The reason that airline travel is so unpleasant…
is because “To be GOVERNED is to be watched, inspected, spied upon, directed, law-driven, numbered, regulated, enrolled, indoctrinated, preached at, controlled, checked, estimated, valued, censured, commanded, by creatures who have neither the right nor the wisdom nor the virtue to do so. To be GOVERNED is to be at every operation, at every transaction noted, registered, counted, taxed, stamped, measured, numbered, assessed, licensed, authorized, admonished, prevented, forbidden, reformed, corrected, punished.
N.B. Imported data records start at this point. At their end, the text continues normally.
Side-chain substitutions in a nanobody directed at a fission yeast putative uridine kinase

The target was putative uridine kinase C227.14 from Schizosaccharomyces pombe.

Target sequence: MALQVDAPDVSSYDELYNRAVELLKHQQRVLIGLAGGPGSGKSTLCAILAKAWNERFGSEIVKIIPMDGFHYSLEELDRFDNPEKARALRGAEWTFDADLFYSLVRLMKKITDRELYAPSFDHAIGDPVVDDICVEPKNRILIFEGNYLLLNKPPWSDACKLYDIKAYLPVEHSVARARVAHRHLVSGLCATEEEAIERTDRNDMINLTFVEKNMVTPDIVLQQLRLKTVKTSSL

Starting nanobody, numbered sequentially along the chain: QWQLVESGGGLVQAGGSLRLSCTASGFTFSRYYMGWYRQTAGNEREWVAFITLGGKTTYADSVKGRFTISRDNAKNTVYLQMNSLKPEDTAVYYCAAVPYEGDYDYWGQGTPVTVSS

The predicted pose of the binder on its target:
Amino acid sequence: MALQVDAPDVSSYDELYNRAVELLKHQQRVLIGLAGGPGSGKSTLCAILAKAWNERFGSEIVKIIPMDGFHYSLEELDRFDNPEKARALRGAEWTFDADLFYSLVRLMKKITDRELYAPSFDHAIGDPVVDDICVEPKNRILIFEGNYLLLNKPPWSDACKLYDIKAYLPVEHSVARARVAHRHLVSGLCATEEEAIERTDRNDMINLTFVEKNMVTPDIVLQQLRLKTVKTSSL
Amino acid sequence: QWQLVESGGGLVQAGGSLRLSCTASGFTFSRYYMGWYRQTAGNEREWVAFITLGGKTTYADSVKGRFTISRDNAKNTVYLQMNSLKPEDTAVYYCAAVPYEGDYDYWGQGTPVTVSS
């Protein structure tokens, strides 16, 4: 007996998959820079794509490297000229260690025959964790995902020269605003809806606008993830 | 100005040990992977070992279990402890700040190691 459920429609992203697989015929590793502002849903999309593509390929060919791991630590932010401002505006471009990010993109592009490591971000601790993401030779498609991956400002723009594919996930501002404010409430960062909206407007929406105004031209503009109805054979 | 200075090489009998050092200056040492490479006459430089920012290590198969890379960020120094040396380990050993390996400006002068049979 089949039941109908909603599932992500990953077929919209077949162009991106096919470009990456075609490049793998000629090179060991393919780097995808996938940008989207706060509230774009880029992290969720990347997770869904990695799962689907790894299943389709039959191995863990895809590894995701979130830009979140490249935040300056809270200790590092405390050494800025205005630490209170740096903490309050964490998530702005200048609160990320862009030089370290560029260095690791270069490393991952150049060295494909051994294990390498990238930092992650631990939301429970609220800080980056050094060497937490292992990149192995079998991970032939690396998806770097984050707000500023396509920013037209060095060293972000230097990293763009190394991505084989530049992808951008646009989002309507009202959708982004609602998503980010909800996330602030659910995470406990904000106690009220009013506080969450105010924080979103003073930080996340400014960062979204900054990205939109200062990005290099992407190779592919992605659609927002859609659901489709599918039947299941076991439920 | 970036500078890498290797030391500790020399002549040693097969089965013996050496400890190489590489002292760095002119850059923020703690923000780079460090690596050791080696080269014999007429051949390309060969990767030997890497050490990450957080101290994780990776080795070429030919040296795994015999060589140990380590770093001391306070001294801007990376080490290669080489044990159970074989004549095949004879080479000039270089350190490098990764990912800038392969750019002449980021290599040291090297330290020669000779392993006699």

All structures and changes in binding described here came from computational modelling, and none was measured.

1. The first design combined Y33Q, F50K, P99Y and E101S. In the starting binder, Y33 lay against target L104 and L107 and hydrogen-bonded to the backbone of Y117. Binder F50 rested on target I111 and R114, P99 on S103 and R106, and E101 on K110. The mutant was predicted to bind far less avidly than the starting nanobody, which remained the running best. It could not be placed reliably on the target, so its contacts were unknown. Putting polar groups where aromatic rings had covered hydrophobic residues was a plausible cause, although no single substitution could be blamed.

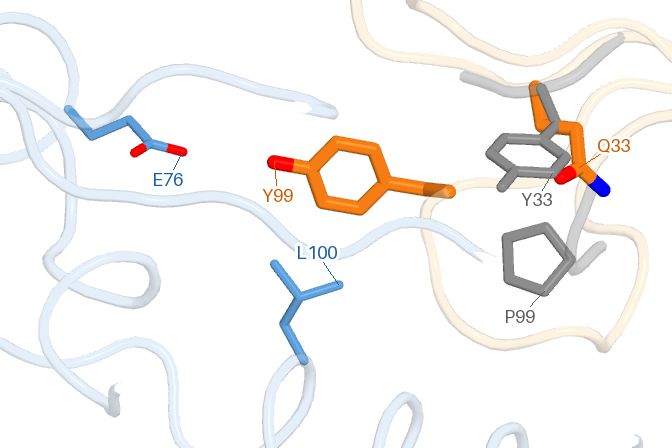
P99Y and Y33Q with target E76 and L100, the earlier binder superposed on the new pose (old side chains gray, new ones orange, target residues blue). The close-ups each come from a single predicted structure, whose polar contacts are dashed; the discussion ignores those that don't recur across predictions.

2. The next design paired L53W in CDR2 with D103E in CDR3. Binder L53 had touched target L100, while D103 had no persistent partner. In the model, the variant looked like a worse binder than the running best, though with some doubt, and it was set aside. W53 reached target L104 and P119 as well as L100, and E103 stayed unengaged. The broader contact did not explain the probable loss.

It is, under pretext of public utility, and in the name of the general interest, to be place under contribution, drilled, fleeced, exploited, monopolized, extorted from, squeezed, hoaxed, robbed; then, at the slightest resistance, the first word of complaint, to be repressed, fined, vilified, harassed, hunted down, abused, clubbed, disarmed, bound, choked, imprisoned, judged, condemned, shot, deported, sacrificed, sold, betrayed; and to crown all, mocked, ridiculed, derided, outraged, dishonored. That is government; that is its justice; that is its morality.”
The elephant in the middle of the airport is: nobody likes flying because it’s so goddamned unpleasant to be poked, prodded, and shuffled around by government agents; to have to show up several hours in advance of your flight just to wait in interminable lines to be poked, prodded, and shuffled around; and then to sit and wait for hours on your flight to leave because you had to budget so much time in advance not to be lectured by the government agents about how to schedule your time or end up missing the flight because you didn’t allow enough of a cushion for unexpected delays.
There are market opportunities for airports and airlines to improve their service, sure, but the dominant fact about the air transport market is that it isn’t a free market. The most unpleasant aspects of flying are forcibly monopolized and forcibly implemented by the federal government (which has no reason to care whether you fly or not). Moreover, even many airline companies have little reason to make things more pleasant for their customers, because the market is cartelized and subsidized; they can reliably count on receiving billions in bailouts from the federal government if their bottom line ever falters.
The major players in the contact lens market all have strong reasons to scramble to do a better job at following what customers want on the margin. That doesn’t happen with most of the unpleasantness that flyers face.
(Similar remarks, of course, apply to why the government-cartelized rail industry remains mostly useless to the vast majority of people in the U.S.)